→ ABOUT THIS TASK: Across all the entries below, how many lines contain the string "first"? The number by itself is the answer.

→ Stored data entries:
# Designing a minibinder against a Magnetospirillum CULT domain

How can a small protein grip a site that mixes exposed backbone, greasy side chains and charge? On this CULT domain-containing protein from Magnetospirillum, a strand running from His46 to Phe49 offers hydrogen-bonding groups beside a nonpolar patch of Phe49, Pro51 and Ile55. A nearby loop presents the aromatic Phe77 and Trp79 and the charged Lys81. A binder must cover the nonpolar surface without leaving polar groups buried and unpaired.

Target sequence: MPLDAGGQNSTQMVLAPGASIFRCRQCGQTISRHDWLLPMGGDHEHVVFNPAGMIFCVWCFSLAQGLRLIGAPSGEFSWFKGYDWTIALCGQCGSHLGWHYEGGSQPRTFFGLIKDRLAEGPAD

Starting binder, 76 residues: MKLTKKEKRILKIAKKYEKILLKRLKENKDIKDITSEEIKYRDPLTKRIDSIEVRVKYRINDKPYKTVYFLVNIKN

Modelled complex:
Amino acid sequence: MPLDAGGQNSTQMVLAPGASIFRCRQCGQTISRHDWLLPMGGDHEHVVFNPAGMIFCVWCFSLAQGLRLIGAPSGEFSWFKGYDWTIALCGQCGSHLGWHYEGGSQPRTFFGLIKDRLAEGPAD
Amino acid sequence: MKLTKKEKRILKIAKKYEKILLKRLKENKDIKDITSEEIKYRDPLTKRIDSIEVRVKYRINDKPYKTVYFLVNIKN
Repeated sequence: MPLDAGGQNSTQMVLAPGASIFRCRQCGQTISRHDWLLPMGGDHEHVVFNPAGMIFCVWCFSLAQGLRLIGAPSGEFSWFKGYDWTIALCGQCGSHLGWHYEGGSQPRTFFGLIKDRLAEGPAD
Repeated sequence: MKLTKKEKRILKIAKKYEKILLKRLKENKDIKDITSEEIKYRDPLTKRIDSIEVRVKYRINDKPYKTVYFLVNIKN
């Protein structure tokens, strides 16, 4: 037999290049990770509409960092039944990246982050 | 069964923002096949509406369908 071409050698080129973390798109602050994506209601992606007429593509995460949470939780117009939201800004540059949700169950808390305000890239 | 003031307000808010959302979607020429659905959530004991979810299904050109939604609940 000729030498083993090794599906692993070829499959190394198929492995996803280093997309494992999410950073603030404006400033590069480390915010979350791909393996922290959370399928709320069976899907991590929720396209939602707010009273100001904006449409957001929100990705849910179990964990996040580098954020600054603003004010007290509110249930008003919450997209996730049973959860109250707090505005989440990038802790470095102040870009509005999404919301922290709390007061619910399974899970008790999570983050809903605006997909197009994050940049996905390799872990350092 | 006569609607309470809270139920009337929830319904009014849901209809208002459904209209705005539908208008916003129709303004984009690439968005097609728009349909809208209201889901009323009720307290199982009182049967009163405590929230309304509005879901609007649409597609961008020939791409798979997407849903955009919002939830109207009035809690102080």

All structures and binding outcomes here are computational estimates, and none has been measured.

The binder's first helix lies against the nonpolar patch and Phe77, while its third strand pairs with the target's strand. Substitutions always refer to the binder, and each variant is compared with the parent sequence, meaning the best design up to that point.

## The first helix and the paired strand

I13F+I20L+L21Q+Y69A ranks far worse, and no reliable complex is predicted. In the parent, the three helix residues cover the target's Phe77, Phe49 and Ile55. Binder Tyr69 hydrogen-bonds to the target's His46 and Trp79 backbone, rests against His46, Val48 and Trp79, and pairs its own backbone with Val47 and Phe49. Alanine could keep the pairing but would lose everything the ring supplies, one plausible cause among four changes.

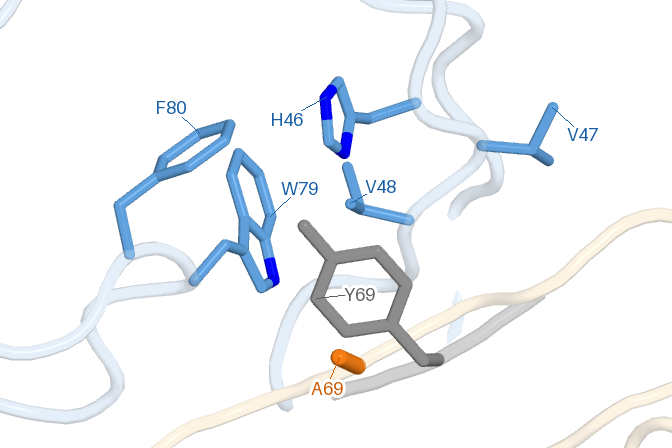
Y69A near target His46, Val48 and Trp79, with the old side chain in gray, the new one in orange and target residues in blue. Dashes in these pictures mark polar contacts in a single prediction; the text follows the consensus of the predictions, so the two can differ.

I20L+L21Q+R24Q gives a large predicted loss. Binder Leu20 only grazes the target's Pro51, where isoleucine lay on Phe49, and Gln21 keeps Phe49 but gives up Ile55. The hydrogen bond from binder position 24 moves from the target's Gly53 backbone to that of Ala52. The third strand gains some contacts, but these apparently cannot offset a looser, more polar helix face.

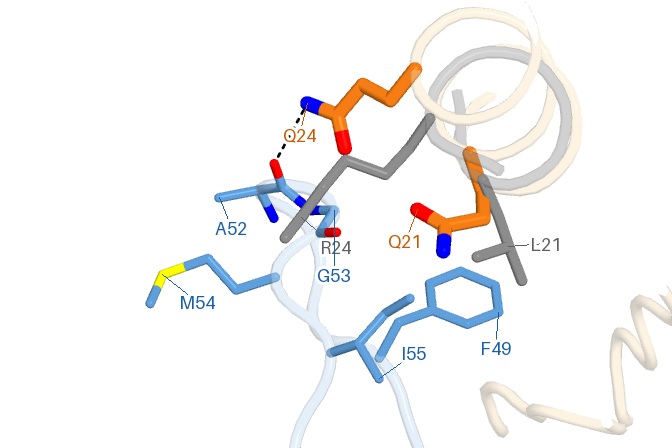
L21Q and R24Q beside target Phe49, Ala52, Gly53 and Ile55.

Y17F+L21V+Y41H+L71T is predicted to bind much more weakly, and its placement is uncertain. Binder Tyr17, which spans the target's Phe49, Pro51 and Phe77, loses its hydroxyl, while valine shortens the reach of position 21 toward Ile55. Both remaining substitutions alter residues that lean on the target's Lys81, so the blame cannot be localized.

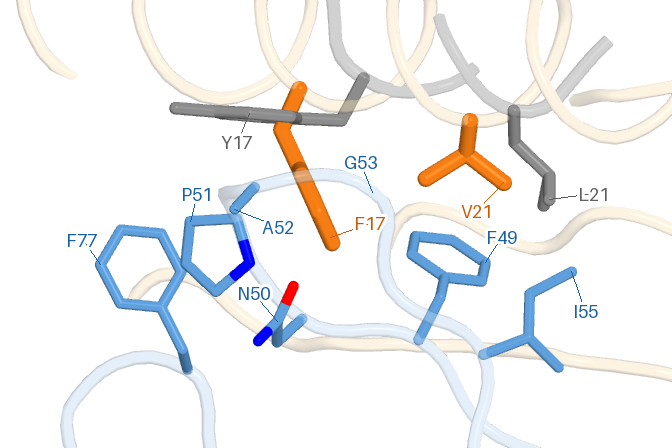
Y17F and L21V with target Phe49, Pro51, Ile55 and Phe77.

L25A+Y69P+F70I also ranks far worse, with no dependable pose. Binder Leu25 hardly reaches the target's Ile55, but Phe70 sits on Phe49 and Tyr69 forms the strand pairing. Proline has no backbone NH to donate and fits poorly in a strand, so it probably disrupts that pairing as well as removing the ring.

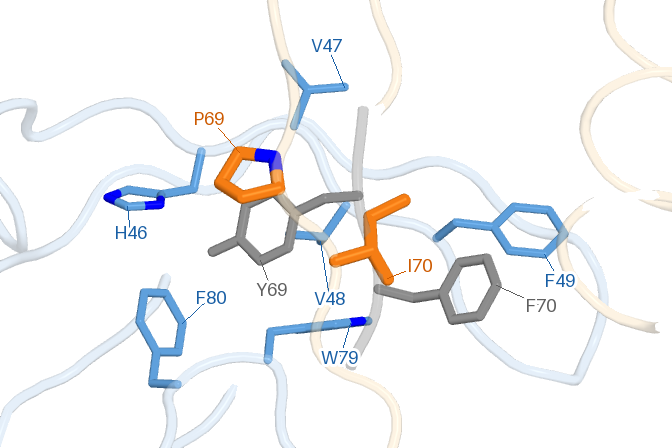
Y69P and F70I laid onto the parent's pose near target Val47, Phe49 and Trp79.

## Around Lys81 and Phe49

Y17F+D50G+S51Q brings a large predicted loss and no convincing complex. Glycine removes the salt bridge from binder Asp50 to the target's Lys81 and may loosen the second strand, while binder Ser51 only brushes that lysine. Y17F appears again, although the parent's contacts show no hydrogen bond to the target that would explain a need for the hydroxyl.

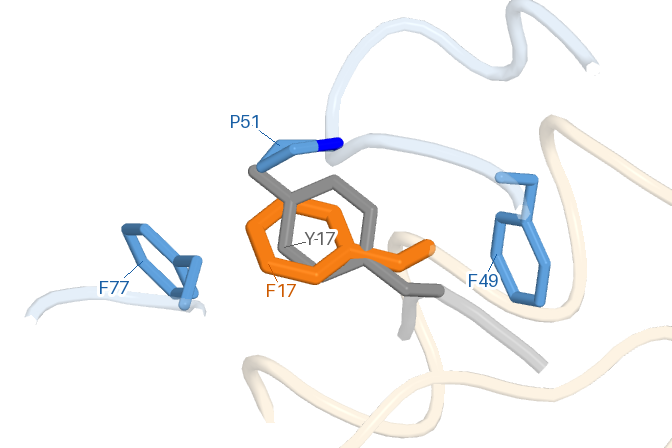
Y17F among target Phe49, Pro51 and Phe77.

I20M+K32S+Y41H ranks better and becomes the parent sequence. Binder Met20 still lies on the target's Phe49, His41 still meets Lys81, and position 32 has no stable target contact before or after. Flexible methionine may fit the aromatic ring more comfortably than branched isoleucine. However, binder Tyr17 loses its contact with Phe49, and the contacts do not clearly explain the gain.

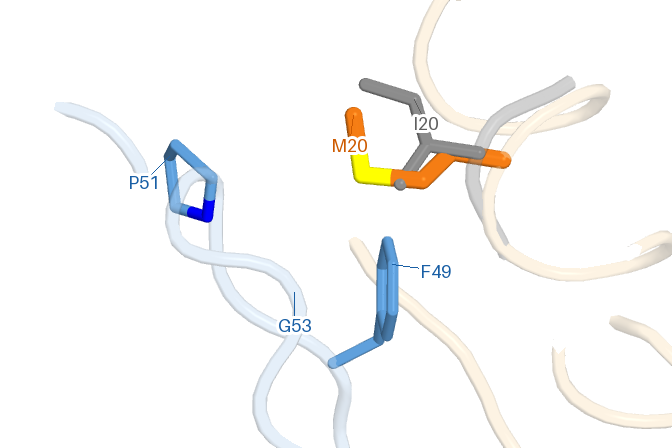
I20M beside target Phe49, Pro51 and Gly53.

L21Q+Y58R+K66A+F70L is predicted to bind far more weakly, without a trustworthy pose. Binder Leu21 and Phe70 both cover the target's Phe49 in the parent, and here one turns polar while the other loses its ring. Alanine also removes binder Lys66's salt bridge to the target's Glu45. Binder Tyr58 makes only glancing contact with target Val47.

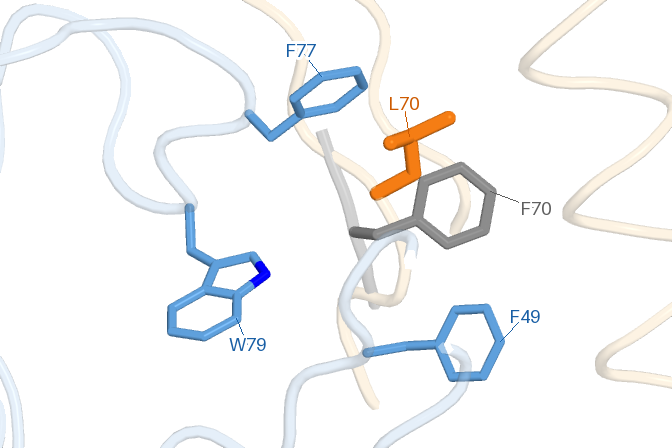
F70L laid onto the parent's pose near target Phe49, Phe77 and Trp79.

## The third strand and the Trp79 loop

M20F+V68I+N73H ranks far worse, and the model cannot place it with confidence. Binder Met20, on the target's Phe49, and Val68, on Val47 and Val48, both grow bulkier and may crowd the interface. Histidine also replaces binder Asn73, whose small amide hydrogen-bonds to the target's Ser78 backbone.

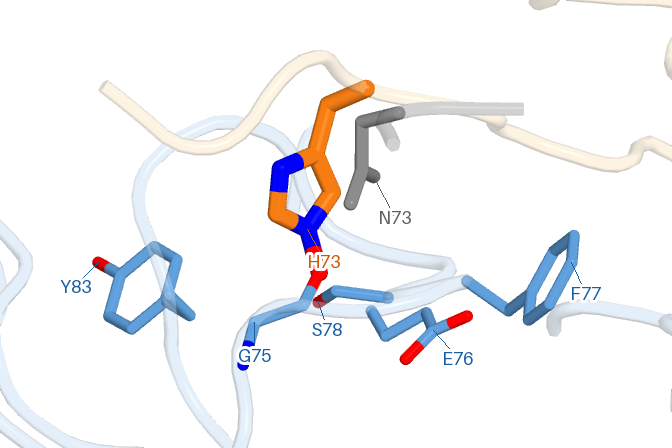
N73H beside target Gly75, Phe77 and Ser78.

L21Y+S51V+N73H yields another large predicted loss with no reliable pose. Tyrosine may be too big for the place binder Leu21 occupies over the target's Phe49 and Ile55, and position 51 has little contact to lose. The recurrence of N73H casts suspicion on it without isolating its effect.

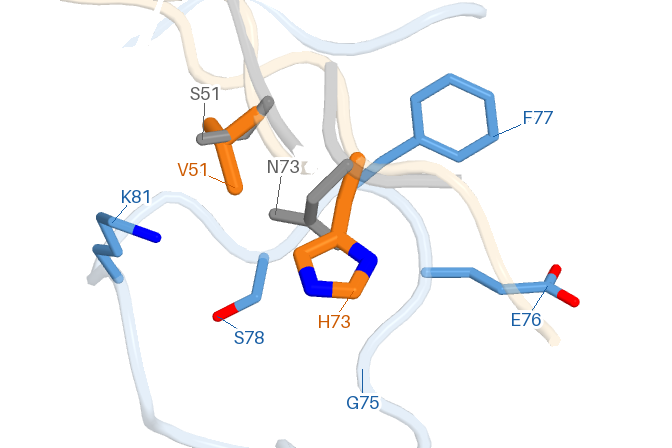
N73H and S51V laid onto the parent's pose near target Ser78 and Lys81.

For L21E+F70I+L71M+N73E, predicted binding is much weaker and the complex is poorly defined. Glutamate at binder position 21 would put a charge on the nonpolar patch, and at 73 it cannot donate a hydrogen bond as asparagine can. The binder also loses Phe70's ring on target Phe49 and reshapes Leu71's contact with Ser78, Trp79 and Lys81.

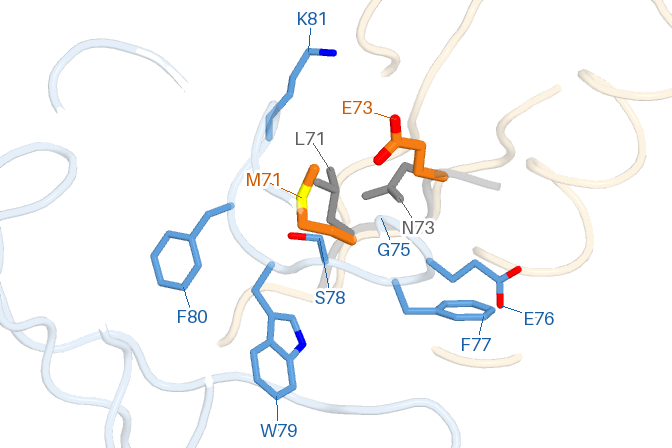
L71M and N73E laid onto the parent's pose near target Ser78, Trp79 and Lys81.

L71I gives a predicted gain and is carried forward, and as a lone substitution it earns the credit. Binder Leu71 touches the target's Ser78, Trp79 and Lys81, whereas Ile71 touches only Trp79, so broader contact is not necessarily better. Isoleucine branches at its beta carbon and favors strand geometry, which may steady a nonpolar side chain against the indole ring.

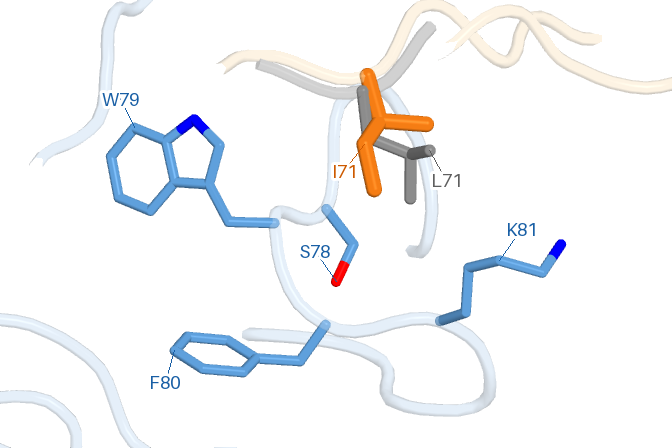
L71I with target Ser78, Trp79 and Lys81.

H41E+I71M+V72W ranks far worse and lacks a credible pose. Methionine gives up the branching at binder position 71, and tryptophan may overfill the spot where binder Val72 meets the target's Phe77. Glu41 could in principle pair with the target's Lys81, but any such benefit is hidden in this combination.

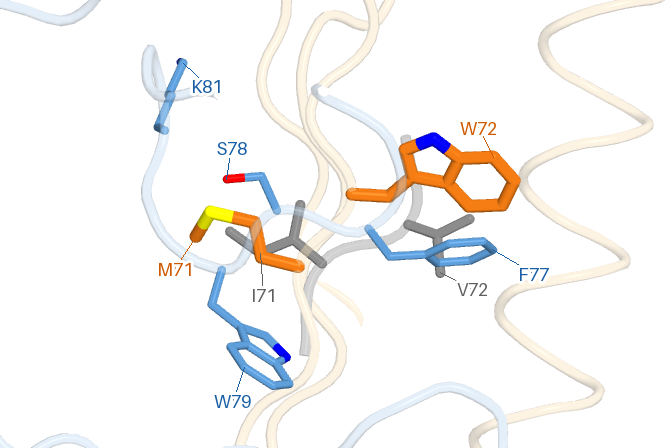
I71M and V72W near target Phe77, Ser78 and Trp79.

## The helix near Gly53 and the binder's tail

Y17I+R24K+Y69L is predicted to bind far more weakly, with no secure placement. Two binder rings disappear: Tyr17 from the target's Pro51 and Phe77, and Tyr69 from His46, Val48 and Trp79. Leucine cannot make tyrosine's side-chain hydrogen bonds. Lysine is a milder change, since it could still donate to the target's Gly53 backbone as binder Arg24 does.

→ RESPONSE TO THIS TASK: 2